La référence des professionnels
des communications et du design

Derrière chaque problème, une occasion d'affaires?

Cliquez ici pour visionner une vidéo explicative de l'application Smart Layover.
Jean-Pascal Mathieu, directeur de l'innovation de Nurun.

Chaque mois, Jean-Pascal Mathieu, directeur de l'innovation de Nurun et directeur de Nurun Lab, livre ses réflexions sur l'industrie; aujourd'hui, il se penche sur les nouvelles occasions d'affaires grâce aux avancées technologiques.

Smart Layover est une application qui repose sur le constat que, contrairement aux idées reçues, la vie du voyageur d'affaires n'est pas faite que de bons moments dans des hôtels de luxe. Attente, recherche d'un accès à internet à un prix décent, repas terribles, ajustement des plans en fonction des retards sont autant de sources de stress que les salons privés des entreprises ont de plus en plus de mal à compenser.
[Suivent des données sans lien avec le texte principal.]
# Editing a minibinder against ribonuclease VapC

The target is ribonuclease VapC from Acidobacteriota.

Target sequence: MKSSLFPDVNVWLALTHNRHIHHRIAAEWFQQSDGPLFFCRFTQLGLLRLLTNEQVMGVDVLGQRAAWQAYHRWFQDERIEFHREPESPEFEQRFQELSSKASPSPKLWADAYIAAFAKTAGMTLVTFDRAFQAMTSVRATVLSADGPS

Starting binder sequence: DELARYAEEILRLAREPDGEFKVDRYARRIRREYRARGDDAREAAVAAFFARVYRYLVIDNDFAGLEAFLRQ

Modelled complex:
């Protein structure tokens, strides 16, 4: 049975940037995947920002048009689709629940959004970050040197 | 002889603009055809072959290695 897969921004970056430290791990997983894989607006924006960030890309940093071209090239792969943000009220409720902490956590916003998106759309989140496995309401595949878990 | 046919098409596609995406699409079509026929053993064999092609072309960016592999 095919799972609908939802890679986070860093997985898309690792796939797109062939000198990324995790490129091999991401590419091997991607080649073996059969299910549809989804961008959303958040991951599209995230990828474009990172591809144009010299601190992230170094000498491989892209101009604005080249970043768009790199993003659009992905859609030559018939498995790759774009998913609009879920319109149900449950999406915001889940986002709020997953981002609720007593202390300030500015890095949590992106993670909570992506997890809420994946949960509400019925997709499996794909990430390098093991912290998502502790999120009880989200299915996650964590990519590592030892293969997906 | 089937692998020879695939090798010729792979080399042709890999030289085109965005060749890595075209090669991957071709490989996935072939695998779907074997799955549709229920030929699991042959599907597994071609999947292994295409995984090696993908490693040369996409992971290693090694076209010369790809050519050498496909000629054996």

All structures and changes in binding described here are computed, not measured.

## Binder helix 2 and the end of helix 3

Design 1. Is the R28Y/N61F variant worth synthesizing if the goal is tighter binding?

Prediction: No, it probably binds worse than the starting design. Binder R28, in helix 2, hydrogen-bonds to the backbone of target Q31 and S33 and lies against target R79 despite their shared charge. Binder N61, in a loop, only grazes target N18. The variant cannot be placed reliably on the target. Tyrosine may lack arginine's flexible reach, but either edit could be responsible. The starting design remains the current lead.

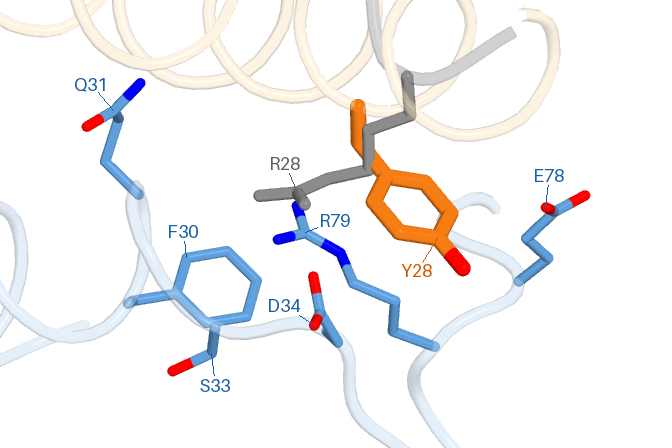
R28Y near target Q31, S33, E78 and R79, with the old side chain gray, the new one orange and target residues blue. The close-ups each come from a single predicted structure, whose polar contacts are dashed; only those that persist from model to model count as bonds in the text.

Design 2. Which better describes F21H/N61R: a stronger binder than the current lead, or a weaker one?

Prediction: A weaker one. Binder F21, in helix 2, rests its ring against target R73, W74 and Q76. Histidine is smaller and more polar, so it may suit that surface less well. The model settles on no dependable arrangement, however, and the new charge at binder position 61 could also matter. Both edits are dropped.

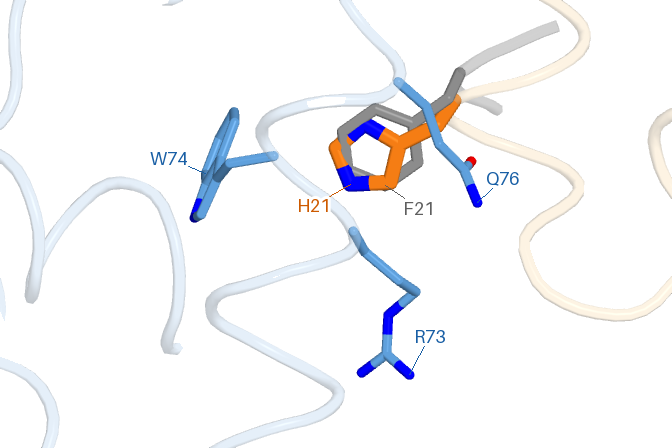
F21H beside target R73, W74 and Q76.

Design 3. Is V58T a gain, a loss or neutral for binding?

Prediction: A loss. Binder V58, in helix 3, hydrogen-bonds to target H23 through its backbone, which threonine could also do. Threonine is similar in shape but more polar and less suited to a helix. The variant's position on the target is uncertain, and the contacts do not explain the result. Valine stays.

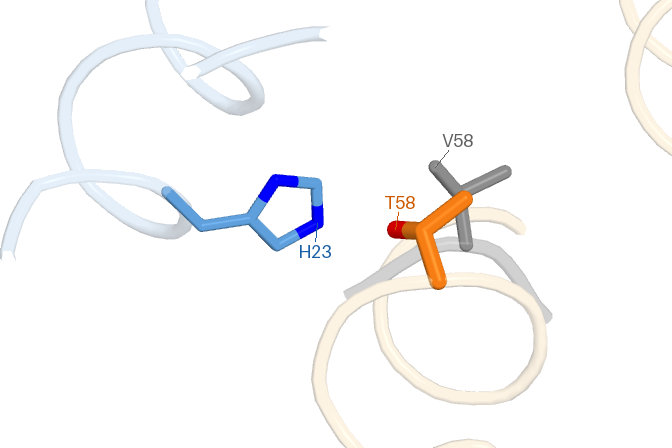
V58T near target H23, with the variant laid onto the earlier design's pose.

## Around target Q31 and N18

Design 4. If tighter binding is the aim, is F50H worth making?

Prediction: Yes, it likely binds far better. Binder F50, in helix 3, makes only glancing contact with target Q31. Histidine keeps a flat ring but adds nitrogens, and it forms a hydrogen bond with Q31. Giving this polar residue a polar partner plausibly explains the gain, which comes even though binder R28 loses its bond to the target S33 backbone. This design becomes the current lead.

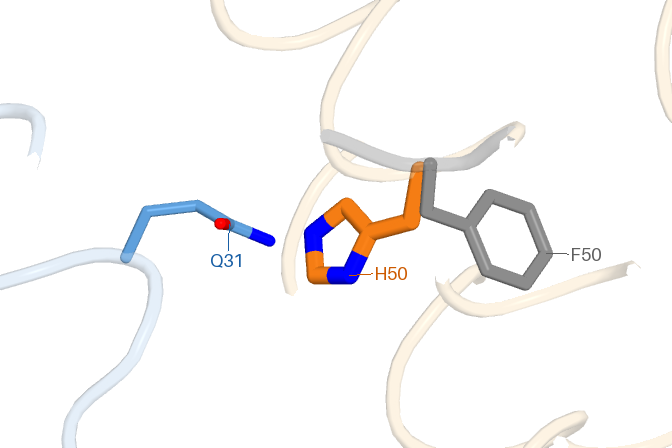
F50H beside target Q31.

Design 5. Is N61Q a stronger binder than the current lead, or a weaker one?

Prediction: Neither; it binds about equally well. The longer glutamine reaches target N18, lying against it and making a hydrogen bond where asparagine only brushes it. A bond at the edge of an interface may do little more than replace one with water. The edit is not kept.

L'application propose plusieurs moyens d'échapper à ce stress, par exemple en se réfugiant dans des hôtels de proximité payés à l'heure ou en proposant des remises ciblées sur des produits offerts à l'aéroport. Qu'elle soit tenue ou non, la promesse illustre cette tendance lourde: le numérique peut créer de nouvelles possibilités chaque fois que quelqu'un se trouve en position d'attente ou de dépendance, ou que l'absence de concurrence crée une situation d'abus.
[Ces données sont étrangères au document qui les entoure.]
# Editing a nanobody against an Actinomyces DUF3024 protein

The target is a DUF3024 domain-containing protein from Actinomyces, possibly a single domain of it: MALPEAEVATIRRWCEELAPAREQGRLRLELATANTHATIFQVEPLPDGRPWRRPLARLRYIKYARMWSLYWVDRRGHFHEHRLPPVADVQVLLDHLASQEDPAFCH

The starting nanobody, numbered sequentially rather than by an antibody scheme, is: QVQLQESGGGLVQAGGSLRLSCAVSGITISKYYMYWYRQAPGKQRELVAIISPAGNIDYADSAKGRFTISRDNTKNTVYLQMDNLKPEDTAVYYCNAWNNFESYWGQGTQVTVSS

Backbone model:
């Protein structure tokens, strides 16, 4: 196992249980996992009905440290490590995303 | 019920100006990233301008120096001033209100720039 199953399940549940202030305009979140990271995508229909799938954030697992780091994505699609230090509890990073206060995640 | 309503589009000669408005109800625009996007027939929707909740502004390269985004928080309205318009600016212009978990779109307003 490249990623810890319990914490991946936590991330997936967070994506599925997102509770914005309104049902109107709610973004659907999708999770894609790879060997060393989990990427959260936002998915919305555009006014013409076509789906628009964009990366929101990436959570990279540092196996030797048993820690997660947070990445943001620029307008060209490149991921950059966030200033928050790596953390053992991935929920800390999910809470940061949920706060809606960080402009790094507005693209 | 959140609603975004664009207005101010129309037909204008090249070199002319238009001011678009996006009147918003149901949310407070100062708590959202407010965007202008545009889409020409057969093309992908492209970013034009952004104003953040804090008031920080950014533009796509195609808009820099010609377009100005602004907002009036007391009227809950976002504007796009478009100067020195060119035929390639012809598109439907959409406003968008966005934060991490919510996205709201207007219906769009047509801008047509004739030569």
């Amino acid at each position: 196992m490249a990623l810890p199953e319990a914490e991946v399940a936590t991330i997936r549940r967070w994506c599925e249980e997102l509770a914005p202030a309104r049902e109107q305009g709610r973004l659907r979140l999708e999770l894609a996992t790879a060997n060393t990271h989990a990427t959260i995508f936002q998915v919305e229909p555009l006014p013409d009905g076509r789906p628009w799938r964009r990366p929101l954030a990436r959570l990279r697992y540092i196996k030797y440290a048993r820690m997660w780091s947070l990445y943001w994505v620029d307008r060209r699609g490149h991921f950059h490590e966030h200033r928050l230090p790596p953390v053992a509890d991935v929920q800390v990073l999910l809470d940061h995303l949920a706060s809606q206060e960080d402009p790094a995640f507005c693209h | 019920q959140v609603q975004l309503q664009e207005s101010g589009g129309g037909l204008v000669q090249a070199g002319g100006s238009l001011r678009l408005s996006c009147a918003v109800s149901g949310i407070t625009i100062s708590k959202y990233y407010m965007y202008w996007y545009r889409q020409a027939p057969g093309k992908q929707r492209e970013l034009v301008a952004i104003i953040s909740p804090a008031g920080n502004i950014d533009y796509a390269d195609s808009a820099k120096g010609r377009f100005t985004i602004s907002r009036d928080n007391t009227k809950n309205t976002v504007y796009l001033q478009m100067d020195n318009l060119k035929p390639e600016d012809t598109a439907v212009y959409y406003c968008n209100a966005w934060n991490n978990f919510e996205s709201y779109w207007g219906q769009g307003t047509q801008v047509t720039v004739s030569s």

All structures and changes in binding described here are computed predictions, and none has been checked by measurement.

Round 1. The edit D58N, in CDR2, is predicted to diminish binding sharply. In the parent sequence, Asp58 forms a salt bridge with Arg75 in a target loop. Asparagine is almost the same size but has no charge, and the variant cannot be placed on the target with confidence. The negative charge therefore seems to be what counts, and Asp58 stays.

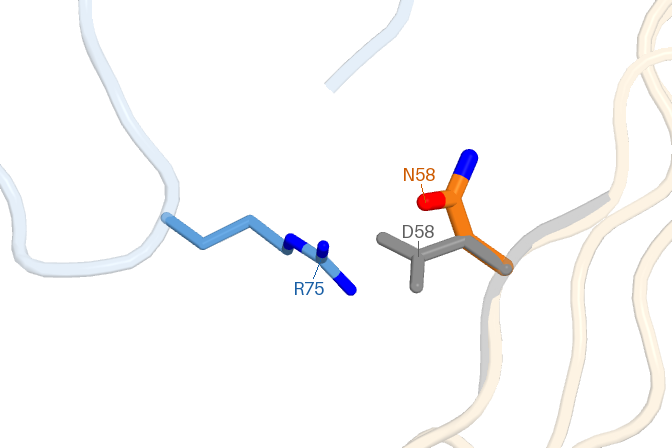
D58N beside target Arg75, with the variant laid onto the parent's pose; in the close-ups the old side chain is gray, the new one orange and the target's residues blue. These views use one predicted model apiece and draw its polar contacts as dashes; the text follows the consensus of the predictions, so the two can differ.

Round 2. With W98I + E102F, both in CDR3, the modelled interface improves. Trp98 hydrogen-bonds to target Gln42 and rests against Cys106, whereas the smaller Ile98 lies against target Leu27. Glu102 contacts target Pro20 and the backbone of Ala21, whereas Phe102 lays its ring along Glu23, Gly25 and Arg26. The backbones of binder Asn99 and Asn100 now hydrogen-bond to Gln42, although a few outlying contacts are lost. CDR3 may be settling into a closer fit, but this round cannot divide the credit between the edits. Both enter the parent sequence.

Chaque entreprise devrait envisager la question sous cet angle: quand est-ce que je «tiens» mes clients, et que je ne fais donc pas d'effort particulier pour les retenir et bien les servir? Parce que c'est sans doute là que résident les futurs problèmes. Grâce au numérique, quelqu'un va tôt ou tard réaliser le moyen de proposer mieux et moins cher ce que vous tenez pour acquis, donc vous prendre par surprise sans que vous n'ayez forcément le temps de réagir. Les hôtels du centre-ville ne pensaient pas pouvoir avoir de la concurrence en raison de leur position géographique stratégique. AirBnB y a remédié. Les taxis se croyaient à l'abri de leurs quotas. Impossibles sans internet, les voitures avec chauffeur à la demande (comme Uber) ou les stations de vélos (comme Bixi) changent la donne.
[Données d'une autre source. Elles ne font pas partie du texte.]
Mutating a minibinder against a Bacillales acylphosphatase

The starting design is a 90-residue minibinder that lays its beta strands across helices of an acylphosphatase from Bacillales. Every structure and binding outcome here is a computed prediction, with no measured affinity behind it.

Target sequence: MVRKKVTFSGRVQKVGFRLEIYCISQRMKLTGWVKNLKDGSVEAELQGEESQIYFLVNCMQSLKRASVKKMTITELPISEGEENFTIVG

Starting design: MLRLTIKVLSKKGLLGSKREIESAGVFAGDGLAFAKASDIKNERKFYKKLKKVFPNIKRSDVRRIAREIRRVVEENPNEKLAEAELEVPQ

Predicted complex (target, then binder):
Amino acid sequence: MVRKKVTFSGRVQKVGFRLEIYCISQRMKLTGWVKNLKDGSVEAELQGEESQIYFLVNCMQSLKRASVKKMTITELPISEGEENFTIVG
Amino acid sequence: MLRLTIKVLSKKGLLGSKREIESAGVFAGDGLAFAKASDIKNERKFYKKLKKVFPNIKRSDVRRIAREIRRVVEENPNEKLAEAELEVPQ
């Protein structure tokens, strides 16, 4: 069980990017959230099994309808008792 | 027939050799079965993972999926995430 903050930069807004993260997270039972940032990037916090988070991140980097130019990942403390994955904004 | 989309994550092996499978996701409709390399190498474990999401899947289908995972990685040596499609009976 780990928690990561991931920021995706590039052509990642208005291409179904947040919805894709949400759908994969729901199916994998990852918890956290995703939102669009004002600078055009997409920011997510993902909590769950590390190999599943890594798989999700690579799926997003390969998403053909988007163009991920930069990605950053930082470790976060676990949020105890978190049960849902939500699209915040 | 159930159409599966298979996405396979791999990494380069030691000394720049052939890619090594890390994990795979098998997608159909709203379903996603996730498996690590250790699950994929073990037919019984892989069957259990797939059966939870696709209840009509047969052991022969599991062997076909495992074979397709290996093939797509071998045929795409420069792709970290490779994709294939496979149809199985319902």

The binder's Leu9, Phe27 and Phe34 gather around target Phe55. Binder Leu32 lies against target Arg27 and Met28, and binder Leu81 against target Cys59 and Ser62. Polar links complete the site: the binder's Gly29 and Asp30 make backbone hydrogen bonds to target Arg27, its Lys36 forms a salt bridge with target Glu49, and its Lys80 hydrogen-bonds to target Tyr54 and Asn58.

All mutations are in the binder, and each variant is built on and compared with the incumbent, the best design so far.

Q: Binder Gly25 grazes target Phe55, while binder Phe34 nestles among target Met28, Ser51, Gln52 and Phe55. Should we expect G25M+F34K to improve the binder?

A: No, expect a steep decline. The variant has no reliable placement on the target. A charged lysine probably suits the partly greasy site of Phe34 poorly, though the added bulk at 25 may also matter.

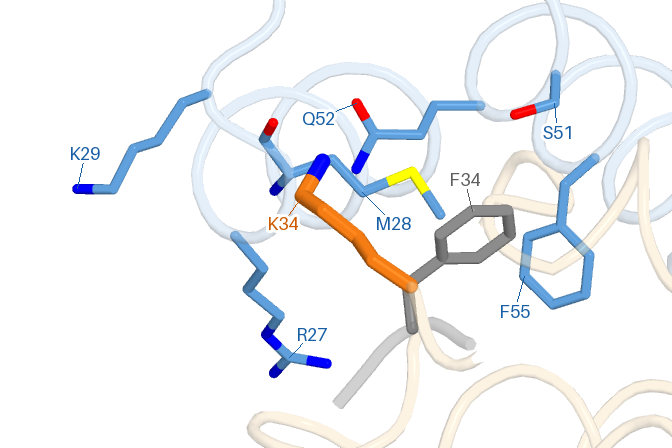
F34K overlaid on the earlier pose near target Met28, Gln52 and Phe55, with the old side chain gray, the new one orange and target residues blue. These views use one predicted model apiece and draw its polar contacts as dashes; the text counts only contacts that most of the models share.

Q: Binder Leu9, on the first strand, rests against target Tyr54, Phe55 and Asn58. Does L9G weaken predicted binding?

La bonne approche est un travail de terrain et de détecter ces moments où, consciemment ou non, votre client est votre prisonnier, et que vous en abusez, vous aussi, consciemment ou non. Rien n'est une fatalité, il faut réinterroger toutes les causes. Faites de même sur l'expérience vécue chez vos concurrents.

Il s'agit d'avoir un nouveau regard sur des parcours et des expériences qu'on connaît par coeur, pour mieux les aménager, voire les réinventer avec des solutions numériques. Si vous ne le faites pas, un autre s'en chargera.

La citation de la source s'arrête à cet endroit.